## Data shown
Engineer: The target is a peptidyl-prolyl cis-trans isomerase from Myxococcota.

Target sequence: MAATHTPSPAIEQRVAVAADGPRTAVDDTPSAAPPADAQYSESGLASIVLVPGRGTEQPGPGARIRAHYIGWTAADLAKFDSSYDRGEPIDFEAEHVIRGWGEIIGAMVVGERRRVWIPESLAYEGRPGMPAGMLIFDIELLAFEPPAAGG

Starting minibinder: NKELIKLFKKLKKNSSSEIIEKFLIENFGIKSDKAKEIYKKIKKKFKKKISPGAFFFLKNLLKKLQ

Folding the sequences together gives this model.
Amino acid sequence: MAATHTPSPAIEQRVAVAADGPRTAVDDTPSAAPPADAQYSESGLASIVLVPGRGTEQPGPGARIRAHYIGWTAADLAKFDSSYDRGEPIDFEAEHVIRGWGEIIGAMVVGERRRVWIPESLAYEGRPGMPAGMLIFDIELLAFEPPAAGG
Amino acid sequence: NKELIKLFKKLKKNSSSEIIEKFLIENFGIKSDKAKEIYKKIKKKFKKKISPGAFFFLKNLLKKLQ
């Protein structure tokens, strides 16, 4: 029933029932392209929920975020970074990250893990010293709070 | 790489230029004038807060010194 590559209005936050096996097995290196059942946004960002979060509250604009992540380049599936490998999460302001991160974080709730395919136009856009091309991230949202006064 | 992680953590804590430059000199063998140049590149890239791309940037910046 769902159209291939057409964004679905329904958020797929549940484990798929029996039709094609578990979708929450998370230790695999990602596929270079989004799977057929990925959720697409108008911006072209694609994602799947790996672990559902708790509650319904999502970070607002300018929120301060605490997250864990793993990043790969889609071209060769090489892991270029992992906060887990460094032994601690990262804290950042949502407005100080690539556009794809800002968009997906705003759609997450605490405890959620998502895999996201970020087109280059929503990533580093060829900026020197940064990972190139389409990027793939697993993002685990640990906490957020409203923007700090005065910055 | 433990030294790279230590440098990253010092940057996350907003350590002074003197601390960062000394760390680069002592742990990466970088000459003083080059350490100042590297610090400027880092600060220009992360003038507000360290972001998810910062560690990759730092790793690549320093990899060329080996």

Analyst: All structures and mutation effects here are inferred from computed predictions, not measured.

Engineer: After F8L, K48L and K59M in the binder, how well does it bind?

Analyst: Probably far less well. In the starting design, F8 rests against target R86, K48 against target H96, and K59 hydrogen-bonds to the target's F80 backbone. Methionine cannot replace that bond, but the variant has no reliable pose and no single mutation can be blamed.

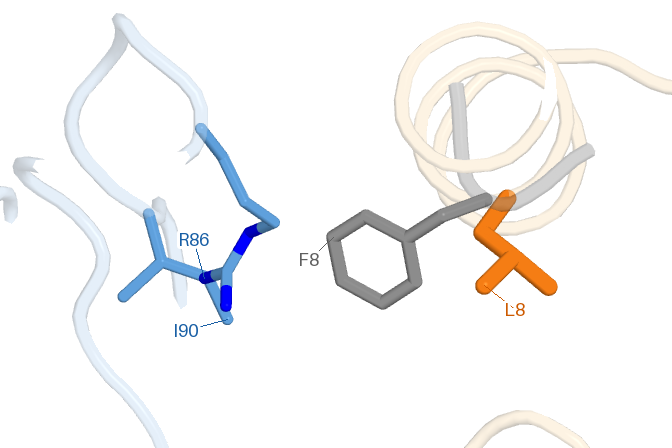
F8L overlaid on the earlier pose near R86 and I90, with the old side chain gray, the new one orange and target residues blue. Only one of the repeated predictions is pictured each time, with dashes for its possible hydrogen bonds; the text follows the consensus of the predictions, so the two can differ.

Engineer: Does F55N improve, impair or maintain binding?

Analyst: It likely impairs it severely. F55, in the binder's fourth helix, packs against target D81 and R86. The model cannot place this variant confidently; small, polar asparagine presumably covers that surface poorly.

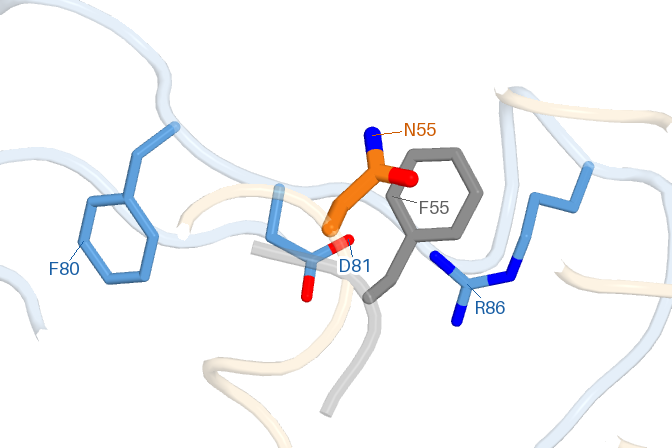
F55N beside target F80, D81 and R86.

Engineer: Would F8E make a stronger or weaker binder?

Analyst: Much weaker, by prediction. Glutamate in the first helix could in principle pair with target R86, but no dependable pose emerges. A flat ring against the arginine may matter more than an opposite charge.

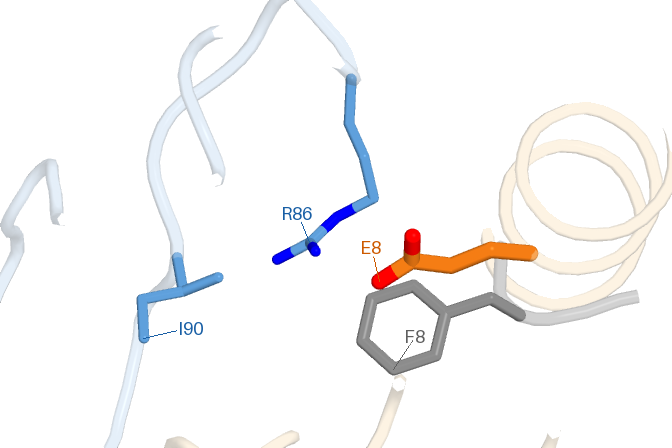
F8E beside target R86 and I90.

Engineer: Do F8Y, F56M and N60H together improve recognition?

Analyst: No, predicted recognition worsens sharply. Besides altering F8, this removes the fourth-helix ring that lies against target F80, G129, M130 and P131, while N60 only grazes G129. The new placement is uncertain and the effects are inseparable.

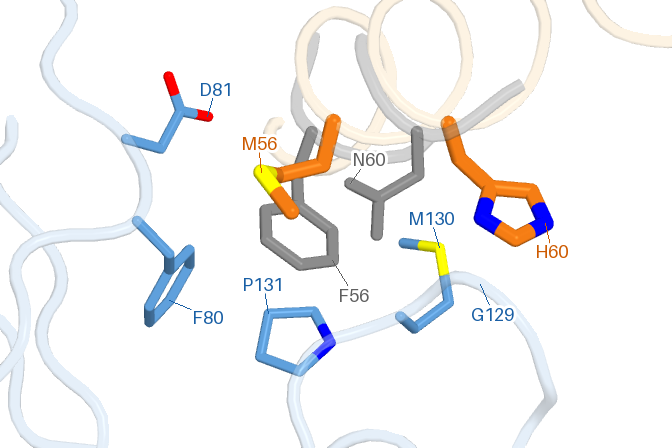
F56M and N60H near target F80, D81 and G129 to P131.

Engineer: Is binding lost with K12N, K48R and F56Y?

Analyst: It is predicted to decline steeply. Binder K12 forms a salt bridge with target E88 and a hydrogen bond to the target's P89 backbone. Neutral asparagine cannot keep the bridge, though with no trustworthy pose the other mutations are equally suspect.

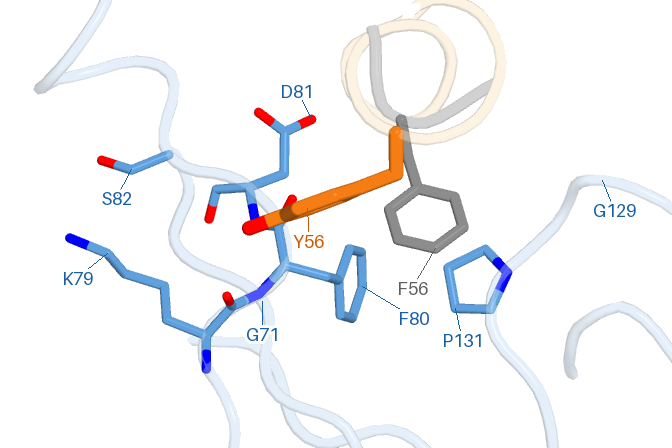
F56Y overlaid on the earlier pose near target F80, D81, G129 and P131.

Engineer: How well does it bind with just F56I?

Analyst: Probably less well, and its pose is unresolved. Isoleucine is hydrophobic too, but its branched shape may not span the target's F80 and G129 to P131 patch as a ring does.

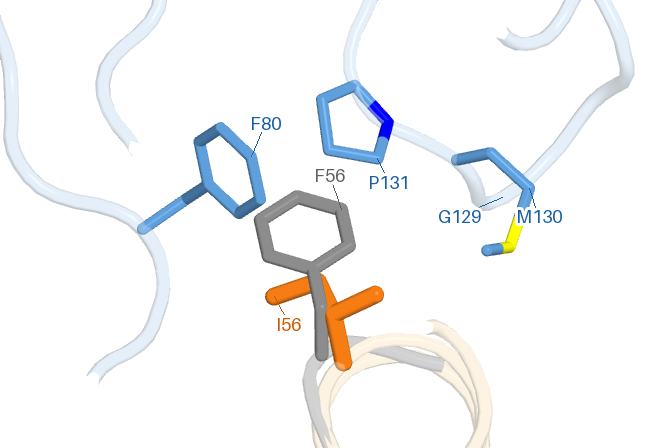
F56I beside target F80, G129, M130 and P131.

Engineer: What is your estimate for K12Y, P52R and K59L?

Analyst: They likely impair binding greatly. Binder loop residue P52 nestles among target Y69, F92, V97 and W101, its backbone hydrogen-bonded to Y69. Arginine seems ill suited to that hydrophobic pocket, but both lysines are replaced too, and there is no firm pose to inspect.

## Exercise goal
Can you quote exactly the lines from the one containing "Engineer: What is" through the last line of the records above, and nothing else?

## Answer for the task
Engineer: What is your estimate for K12Y, P52R and K59L?

Analyst: They likely impair binding greatly. Binder loop residue P52 nestles among target Y69, F92, V97 and W101, its backbone hydrogen-bonded to Y69. Arginine seems ill suited to that hydrophobic pocket, but both lysines are replaced too, and there is no firm pose to inspect.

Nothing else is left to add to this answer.